My external harddrive (a seagate - IIRC) just crapped out on me. It has about 500 gigs (possibly 600) of movies and audio material that I would like recovered.

The drive is under warranty and if I submit it to the manufacturer, I can get a brand new drive, sans data.

This sucks.

I can also submit it to their data recovery team, which will put the data on a replacement drive, all for the low price of $1200 (that’s if I want the economy service).

So I’m seriously bummed.

Are there any cheaper alternatives? Or should I just accept my fate…

Usually when I see threads like this, my first thought is, “Just restore the data from one of your backups. You did back up, right?” But they never did, of course.

Looks like you may have learned the hard way too. When you get that new drive, get two (or three) and start a regular backup routine.

I hope someone comes along to help. But it sounds like you may be SOL. Sorry.

Remember, it’s not a question of IF your hard drive will crap out, but WHEN.

Is it the drive, or the external stuff for the drive?

Same thing happened to me about a year ago. The only solution we found was the data recovery service you mentioned. We had to make a decision about what those pictures and videos meant to us. We paid about $1300 all told to get the data recovered. Since those were the only copies of the first pictures of our kids, it was worth it to us.

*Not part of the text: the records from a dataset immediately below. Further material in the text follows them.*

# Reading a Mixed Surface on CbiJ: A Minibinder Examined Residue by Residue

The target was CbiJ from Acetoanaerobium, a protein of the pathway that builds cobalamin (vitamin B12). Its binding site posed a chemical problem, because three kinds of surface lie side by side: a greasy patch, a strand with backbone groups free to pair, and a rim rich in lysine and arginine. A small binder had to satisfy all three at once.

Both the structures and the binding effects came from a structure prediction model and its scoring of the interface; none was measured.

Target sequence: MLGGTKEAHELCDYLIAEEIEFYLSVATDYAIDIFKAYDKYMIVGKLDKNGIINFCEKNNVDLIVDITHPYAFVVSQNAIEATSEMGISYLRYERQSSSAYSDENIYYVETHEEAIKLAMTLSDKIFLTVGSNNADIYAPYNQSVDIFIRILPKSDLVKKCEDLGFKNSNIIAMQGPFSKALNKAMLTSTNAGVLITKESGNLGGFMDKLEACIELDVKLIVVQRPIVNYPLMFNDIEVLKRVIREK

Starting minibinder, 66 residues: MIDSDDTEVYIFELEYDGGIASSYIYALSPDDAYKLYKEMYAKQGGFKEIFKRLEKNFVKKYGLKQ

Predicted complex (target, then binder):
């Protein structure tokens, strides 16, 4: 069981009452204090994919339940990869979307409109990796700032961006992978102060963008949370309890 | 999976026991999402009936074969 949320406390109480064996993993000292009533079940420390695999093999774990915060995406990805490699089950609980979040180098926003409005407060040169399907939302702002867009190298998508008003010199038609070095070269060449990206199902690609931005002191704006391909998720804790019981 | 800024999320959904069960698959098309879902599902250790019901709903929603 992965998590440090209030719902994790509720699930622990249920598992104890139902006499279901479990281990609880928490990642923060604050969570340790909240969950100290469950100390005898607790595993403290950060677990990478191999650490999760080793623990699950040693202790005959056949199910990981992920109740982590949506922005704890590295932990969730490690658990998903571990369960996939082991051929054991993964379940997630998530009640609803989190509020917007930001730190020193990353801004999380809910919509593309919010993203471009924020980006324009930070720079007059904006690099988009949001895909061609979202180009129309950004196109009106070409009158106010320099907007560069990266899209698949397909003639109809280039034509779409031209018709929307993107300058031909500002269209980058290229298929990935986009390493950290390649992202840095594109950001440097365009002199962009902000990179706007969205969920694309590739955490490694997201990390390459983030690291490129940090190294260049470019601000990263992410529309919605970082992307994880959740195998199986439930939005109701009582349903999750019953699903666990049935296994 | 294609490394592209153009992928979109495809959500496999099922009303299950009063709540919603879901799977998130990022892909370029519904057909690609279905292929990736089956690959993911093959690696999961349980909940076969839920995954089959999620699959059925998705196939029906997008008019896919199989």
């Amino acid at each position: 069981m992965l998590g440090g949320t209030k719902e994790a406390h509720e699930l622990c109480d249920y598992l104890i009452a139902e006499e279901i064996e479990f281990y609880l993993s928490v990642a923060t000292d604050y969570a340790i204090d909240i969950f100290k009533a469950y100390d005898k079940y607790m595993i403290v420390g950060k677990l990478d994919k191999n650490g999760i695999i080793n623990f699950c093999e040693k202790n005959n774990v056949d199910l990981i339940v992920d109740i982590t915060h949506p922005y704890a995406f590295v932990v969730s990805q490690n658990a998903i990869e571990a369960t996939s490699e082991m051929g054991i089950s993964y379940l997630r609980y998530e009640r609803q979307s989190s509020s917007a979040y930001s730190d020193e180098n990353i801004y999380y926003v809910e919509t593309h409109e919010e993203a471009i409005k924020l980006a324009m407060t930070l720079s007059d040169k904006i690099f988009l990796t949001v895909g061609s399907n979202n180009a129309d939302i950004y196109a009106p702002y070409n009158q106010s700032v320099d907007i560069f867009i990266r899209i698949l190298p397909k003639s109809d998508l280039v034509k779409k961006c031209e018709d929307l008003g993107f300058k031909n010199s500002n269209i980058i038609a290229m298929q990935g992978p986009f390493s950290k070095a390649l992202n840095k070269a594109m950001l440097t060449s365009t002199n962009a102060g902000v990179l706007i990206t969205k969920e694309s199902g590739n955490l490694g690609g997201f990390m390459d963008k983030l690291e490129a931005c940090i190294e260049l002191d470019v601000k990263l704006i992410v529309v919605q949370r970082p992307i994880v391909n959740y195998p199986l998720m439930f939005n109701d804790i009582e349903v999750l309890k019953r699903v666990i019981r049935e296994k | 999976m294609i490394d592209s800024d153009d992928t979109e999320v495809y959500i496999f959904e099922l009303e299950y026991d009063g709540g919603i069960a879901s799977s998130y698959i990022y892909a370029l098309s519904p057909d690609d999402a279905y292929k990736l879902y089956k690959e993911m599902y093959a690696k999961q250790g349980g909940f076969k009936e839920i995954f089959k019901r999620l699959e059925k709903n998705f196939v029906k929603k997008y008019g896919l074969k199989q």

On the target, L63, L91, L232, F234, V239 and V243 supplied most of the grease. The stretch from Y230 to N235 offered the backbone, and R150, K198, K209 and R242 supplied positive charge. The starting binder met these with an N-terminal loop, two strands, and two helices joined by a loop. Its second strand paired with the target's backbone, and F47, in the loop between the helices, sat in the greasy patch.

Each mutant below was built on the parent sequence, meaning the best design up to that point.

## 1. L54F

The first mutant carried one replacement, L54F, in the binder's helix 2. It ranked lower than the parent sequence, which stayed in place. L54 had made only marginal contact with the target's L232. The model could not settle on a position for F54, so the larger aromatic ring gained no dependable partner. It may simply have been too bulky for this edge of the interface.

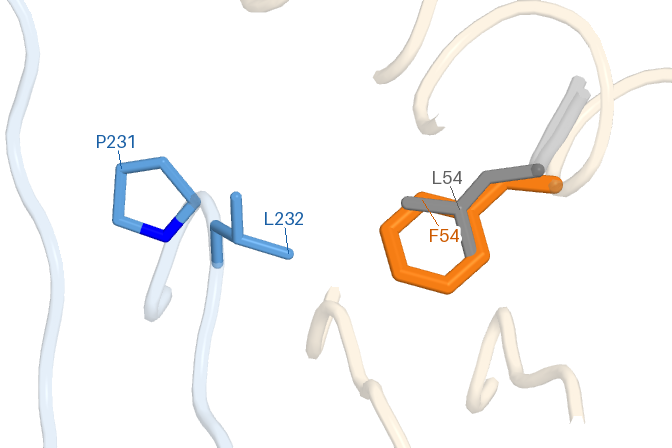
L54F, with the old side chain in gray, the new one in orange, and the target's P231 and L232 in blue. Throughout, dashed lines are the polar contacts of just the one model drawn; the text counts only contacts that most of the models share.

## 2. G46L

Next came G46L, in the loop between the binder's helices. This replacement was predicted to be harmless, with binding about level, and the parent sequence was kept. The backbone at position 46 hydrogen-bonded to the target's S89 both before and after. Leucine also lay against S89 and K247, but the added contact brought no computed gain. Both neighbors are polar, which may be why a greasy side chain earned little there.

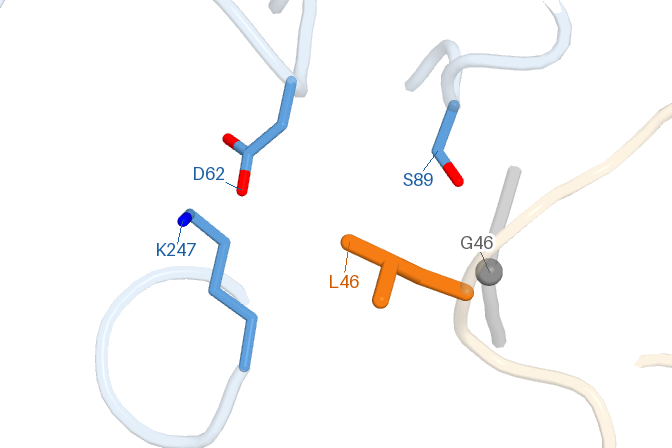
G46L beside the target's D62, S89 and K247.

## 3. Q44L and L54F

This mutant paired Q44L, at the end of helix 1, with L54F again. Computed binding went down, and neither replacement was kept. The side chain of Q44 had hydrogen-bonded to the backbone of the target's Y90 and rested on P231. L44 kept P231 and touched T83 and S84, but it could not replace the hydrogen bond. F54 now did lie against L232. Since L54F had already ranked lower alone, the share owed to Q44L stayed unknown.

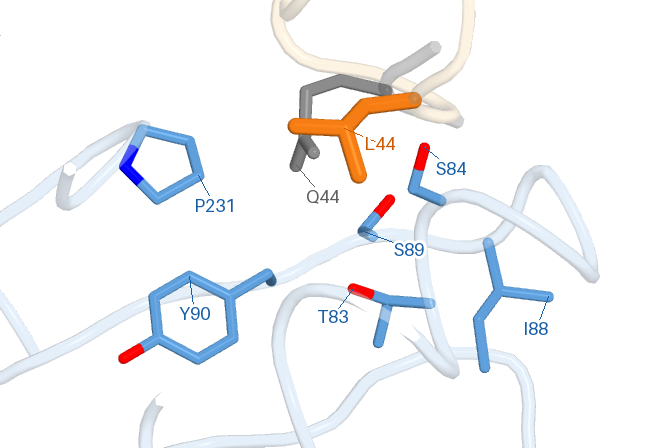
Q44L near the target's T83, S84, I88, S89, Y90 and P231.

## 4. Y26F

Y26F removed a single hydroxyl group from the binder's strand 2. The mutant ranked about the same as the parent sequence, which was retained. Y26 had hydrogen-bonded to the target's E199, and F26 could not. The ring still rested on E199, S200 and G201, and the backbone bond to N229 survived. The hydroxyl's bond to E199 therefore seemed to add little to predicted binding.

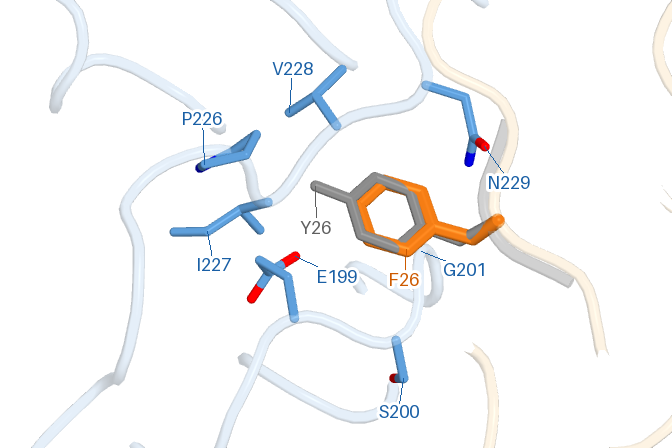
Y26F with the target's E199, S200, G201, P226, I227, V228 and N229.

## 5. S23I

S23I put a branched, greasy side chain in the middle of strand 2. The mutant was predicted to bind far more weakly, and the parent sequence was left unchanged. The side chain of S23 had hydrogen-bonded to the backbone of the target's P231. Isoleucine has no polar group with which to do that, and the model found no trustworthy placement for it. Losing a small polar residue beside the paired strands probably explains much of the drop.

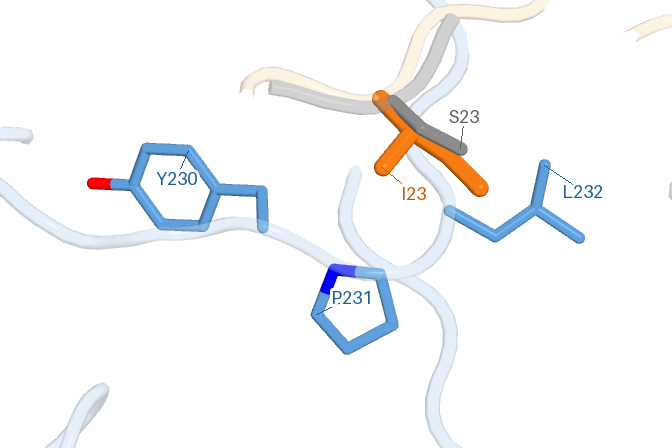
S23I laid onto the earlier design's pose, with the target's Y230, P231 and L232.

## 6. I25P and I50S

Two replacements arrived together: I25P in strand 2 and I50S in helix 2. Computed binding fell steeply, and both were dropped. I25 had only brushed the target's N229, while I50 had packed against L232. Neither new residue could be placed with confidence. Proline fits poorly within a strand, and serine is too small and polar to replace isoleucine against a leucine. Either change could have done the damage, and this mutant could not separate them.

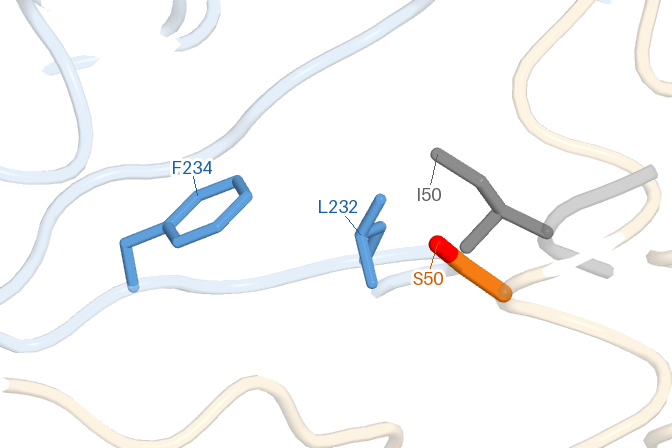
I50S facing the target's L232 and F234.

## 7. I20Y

But as also been said, now that irreplaceable data is backed up to two other locations. Best of luck!

Yeah, sometimes you can drop the drive into a new cage and get it to spin up and get your stuff off - that’s the first thing a recovery company would try (after running diagnostics to make sure the platters just weren’t toast).

You can call around to other data recovery companies - some might work cheaper. Its almost always possible to get the data off drives (I’ve seen them get data off drives with bullet holes through the drive - it was partial and fractured, but it was data), but it isn’t an easy, cheap process. If it can be reconstructed (i.e. it was audio and video downloads) that’s your best bet for cheap. If its videos of your kids…

I had two Western Digital MyBook external drives crap out on me. I didn’t have any valuable data on them, so I thought “what the heck”, and ripped them apart with a screwdriver. I removed the drives (which turned out to be SATA) from all the other crap, and plugged them into a Rosewill Dual Enclosure which cost about 40 bucks, and they worked fine. But, one of the disks had to be reformatted, so it lost all its data. The other did not.

Of course, I make no guarantees about your experiences.

I’ve had 3 external hard drives and 1 NAS drive crap out on me and in every case the drive was fine when I removed it and put it into a new enclosure or into a computer. Open up the case and see if you have SATA or IDE drives. Wearing an anti-static strap when you do this isn’t a bad idea.

I had 2 WD’s die on me but it was the drive mechanisms so no hope.

This is a handy piece of hardware for diagnosing external and internal drive issues.

For most people, an external drive **is **the backup.

For the OP:

What are the symptoms? Can your computer see the drive and give it a drive letter? Or is it acting as if nothing is plugged in at all? If your PC does mount the drive and give it a letter, what error messages are you getting?

My suspicions are matching the general consensus - the drive itself is probably OK, and it’s the enclosure that’s dead. Assuming the drive is a SATA model, it’s painless to pop it into another external enclosure. Or, if you’ve got a desktop PC, you can probably open the case and plug it into the motherboard. (You may need to buy an internal SATA cable to do this.)

If that lets you see your data, copy it all over to another drive, then put the drive back into the dead enclosure and ship it off for the warranty exchange.

There are other options for data recovery - Ontrack offers a free trial utility on their website - it will only recover one file, but if it can recover one file, chances are excellent that either paying for the full application or shipping it to them will result in close to 100% recovery of your files.

I’m one of them. I rotate two external drives for backup, and the one that isn’t connected to my computer is in my safe-deposit box. If one croaks, I still have the data on my computer and on the other drive. Sounds like the OP’s external drive held the only copy of the data. Hence, no backup.

That just happened to me too, but it turned out to be just the external stuff. Make sure to check!

Actually I had intended to get another external hard drive so that I could have a back up of that one. I thought that I would get a little more then 6 months out of the external harddrive before I’d get my ‘back up one’ (due to time/money/etc).

It’s acting as though nothing is plugged in at all. No drive, no letter, no error messages. It makes a slight beeping noise and gets warm.

I’l have to check into those options. I’m leary about messing with it to get to the drive, since I’ve never done anything like that before.